All of the engineering, development, testing, and capital investment to create this infrastructure drives up costs, GM's Lauckner noted. It will be difficult for the auto industry to bear this burden alone, he says, given the large initial cost barriers.

"The government ought to step up and give us a hand by funding a major effort to strengthen domestic advanced battery development," Lauckner said. "It should be targeted at basic R&D, but also, more important, at manufacturing process technology so that production can be scaled up. Finally, we need to take a look at tax incentives so these technologies get adopted by a lot of people.

"We in the industry are ready to do our part," Lauckner said. "In fact, we are already doing it. What we are looking for is the government to step up and do its part so that we can really transform automotive transportation, do something meaningful about greenhouse gases, and get our nation and the world past oil dependence."

The Department of Energy already is providing some $30 million in funding to help PHEV development, but the panelists suggested much more needs to be done. The DOE plan is to make PHEVs cost-competitive with gasoline-powered cars by 2014 and ready for broad commercialization by 2016. Those target dates leave car companies with little time to choose which technology to focus on.
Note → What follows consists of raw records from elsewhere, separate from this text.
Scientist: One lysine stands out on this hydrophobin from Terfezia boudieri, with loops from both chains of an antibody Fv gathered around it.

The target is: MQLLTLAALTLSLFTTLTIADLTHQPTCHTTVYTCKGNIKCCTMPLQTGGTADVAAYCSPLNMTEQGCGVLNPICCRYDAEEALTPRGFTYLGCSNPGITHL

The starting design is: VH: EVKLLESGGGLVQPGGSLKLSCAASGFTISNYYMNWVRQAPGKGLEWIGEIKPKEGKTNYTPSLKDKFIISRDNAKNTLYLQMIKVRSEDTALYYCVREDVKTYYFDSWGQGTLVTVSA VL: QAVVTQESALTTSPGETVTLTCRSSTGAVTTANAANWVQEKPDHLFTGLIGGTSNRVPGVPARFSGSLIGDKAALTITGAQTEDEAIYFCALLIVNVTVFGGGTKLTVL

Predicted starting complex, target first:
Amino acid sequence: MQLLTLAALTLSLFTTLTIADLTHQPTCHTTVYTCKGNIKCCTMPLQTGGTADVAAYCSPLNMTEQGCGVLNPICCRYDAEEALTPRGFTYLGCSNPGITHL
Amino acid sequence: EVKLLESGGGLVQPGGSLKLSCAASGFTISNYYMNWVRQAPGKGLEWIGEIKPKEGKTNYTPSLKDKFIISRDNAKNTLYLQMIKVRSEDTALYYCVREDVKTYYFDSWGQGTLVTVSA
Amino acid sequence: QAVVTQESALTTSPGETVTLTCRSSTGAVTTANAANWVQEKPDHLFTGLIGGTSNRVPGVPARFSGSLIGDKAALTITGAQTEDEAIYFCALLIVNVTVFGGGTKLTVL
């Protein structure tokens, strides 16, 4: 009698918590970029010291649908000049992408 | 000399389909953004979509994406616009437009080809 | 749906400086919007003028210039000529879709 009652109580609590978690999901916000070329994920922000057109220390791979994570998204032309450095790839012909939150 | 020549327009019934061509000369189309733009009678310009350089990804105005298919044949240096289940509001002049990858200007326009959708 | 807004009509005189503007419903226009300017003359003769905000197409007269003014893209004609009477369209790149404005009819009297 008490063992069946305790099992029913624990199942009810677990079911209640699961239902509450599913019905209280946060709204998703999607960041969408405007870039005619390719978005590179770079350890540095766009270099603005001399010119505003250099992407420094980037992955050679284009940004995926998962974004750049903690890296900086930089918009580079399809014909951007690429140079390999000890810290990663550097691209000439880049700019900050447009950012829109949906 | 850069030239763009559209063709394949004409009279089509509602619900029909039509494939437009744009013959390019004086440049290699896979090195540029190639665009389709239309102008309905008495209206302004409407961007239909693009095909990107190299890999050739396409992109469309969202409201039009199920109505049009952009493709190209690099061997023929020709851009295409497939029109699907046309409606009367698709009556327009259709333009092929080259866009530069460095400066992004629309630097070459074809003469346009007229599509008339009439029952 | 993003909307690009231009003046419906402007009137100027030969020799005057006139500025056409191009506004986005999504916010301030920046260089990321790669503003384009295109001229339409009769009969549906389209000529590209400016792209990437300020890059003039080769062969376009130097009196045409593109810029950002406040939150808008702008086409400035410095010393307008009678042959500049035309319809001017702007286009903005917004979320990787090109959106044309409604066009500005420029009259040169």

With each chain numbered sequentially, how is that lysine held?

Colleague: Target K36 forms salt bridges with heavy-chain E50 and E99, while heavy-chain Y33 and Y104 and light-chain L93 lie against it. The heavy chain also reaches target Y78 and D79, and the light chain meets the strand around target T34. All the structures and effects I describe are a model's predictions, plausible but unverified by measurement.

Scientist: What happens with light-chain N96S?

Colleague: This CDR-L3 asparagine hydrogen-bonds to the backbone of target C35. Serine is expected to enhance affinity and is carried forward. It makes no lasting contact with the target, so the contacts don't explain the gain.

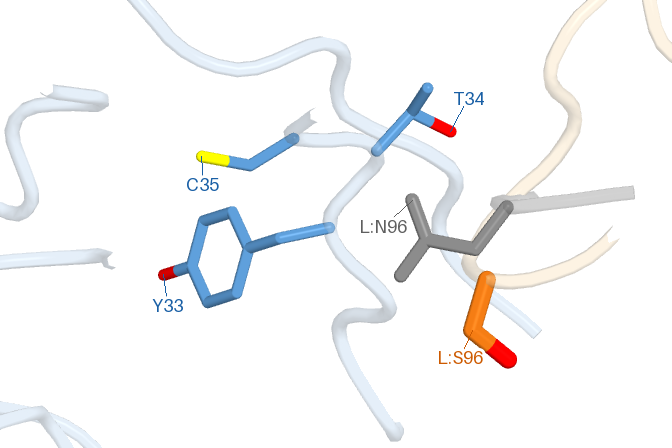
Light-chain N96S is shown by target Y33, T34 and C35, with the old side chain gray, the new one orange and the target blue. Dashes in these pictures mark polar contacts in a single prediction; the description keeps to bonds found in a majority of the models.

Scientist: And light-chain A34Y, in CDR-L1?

While GM is charging ahead with the Chevy Volt and Toyota is preparing to launch the PHEV Prius, other major automakers appear to be betting that waiting a few more years to see how HEVs continue to do will be a better business approach before launching a PHEV model. The risk for them is that GM and Toyota might have gotten it right, leaving them in a lurch and having to play catch-up.

"There is a time element to this discussion," Lauckner said. "We are talking about the future of the automobile industry. There is somewhere in the neighborhood of 850 million cars globally on the road today. If we start today to replace some of those vehicles, it is going to take a decade or more before we can turn over that entire fleet into hybrid vehicles or some other advanced technology."

The total number of hybrid-electric vehicles is expected to reach 4.5 million by 2013, according to market research firm Freedonia Group. AllianceBernstein, an asset-management firm, further projects that by 2030 some 72% of cars on the road worldwide will be hybrids and 85% of new cars will be hybrids.

The panelists pointed out that it's difficult for policymakers to pursue technologies that operate on a decade or longer time horizon. But if the U.S. and other countries really want a sustainable transportation system, it's going to take some long-term planning, they said. There needs to be a technology portfolio and an awareness that some technologies will be ready sooner than others, they noted, and it will be important to weigh the tradeoffs in implementing them.

Perhaps one day a rechargeable lithium-ion or other type of battery the size of a shoe box will power a PHEV or fully electric car for 200 miles or more, and the car could be recharged in about 15 minutes by plugging into an outlet in a driveway or parking garage, with the electricity coming from yet another battery that's charged by a dedicated solar panel on the roof of a house, apartment building, or office building.

Gasoline served as a matchmaker to fuel America's love affair with the automobile that began more than a century ago. And as biofuels, batteries, and solar cells step in to replace gasoline, that relationship conceivably can continue in a sustainable fashion and perhaps will never have to end.